Records from a dataset
* * * *
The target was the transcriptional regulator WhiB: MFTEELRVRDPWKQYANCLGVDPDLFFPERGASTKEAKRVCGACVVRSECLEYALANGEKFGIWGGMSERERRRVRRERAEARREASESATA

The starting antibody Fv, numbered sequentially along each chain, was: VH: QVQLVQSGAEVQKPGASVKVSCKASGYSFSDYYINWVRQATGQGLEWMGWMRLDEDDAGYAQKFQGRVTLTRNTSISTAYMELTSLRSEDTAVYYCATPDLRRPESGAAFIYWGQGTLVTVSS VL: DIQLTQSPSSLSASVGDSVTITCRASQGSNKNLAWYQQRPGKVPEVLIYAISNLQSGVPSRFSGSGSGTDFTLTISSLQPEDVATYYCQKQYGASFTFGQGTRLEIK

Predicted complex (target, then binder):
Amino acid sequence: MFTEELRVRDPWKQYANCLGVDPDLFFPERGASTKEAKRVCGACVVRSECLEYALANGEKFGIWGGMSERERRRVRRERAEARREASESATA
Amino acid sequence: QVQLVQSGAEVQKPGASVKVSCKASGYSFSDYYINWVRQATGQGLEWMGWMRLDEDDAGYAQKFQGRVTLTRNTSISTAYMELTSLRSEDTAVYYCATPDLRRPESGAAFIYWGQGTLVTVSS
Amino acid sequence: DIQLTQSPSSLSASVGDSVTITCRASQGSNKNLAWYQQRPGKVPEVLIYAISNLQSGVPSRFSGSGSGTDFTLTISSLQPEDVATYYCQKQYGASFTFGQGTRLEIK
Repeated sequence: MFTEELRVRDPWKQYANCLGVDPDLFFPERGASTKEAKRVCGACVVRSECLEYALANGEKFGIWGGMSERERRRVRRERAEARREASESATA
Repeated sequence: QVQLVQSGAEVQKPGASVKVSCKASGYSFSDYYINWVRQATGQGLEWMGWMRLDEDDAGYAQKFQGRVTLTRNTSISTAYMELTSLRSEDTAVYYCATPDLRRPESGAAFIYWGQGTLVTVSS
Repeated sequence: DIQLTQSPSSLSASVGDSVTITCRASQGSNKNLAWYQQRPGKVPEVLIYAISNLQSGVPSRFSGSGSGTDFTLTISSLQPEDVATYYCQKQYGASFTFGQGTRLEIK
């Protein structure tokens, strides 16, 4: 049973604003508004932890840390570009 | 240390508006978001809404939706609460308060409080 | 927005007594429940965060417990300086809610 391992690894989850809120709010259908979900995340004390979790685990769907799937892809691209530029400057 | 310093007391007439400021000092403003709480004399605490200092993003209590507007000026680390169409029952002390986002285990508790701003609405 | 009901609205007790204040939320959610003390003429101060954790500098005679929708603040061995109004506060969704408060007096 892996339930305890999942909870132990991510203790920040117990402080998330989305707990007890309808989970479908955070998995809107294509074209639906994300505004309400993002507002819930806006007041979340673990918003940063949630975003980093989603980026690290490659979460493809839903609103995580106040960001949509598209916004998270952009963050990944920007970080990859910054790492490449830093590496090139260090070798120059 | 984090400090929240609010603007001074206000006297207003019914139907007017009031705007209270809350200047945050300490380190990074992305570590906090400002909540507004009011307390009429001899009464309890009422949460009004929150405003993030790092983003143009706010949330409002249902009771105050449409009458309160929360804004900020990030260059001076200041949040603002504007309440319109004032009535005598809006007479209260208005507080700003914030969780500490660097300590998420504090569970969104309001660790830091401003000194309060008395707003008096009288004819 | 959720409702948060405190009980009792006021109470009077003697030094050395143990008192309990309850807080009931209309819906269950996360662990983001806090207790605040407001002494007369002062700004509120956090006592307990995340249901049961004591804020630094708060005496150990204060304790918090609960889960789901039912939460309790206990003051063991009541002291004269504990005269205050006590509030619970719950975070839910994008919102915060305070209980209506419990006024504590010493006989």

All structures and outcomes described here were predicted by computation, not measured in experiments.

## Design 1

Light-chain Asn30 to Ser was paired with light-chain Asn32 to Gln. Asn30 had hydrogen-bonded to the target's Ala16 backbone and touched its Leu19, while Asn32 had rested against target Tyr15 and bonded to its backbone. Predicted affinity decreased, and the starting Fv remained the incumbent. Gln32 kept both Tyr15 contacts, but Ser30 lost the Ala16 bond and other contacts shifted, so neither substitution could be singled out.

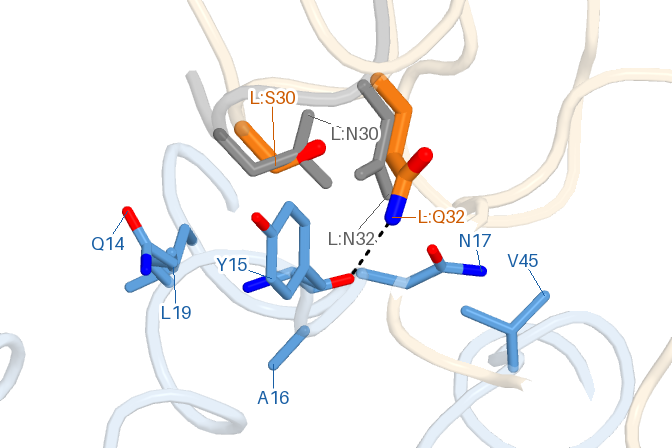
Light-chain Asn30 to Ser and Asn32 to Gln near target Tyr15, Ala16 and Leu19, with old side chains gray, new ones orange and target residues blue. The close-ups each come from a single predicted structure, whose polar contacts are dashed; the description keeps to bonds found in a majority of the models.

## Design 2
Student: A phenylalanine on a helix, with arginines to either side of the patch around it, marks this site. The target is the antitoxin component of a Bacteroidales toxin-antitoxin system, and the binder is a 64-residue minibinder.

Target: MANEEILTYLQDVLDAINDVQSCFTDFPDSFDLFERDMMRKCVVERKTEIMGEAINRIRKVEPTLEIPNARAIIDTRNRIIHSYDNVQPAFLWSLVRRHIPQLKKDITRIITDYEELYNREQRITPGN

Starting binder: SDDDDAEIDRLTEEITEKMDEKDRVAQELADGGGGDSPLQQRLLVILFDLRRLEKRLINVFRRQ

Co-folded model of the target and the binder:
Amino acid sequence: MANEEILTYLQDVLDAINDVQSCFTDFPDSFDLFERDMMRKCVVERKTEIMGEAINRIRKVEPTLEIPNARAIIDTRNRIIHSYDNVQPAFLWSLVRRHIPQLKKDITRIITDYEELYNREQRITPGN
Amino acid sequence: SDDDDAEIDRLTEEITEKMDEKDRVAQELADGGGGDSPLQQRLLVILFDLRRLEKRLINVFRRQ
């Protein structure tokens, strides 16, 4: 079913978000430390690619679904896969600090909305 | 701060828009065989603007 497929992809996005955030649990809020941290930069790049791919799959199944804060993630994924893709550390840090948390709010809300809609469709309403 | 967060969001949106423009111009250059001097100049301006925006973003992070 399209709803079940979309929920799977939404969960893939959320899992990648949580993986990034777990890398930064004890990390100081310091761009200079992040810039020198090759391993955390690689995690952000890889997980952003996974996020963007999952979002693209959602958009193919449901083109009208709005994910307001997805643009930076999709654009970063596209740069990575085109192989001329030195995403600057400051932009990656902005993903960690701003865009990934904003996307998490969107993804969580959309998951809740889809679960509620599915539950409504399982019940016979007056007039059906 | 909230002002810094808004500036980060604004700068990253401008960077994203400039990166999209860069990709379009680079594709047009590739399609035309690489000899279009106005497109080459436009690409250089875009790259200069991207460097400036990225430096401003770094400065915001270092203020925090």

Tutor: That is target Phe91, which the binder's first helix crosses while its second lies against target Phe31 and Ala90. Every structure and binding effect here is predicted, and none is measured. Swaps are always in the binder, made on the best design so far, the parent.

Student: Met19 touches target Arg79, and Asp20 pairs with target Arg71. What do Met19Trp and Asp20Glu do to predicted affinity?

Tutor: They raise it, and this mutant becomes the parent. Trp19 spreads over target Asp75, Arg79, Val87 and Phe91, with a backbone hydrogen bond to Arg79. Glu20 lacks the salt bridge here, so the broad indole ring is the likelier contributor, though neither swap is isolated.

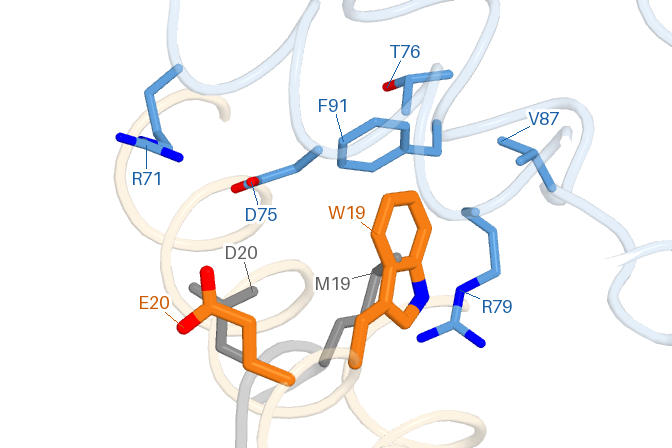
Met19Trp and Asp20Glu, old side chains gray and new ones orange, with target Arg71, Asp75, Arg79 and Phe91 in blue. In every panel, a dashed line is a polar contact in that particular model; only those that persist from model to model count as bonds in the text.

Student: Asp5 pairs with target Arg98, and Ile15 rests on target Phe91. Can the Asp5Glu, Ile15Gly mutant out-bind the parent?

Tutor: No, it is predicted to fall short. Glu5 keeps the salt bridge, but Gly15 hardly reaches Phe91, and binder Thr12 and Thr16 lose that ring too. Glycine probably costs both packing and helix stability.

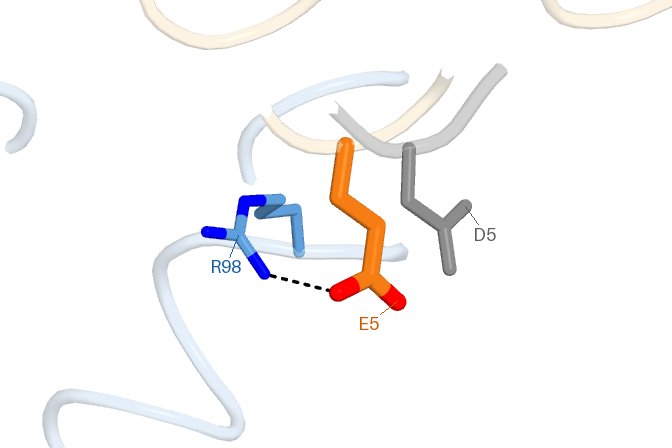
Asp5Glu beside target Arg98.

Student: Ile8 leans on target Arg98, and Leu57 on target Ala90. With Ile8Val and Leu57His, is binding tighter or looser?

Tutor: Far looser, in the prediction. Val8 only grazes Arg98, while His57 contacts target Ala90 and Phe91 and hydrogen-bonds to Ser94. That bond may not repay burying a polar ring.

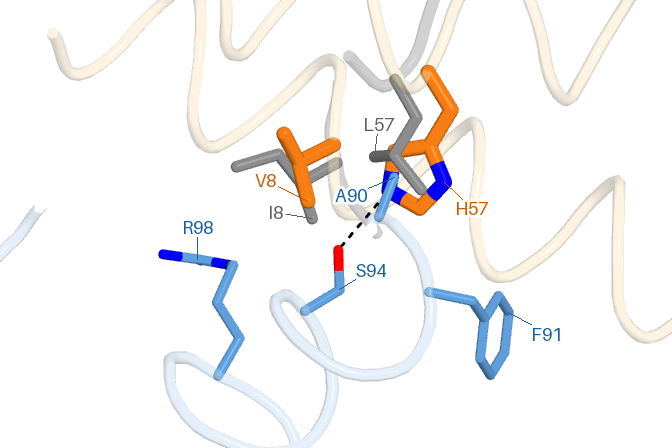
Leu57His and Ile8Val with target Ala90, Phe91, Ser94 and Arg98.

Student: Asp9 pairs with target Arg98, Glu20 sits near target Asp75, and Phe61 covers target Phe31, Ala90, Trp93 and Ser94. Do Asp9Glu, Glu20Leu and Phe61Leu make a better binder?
* * * *
Match on "blue" and report each line of the data above that has it.

**Completed task:**
Light-chain Asn30 to Ser and Asn32 to Gln near target Tyr15, Ala16 and Leu19, with old side chains gray, new ones orange and target residues blue. The close-ups each come from a single predicted structure, whose polar contacts are dashed; the description keeps to bonds found in a majority of the models.
Met19Trp and Asp20Glu, old side chains gray and new ones orange, with target Arg71, Asp75, Arg79 and Phe91 in blue. In every panel, a dashed line is a polar contact in that particular model; only those that persist from model to model count as bonds in the text.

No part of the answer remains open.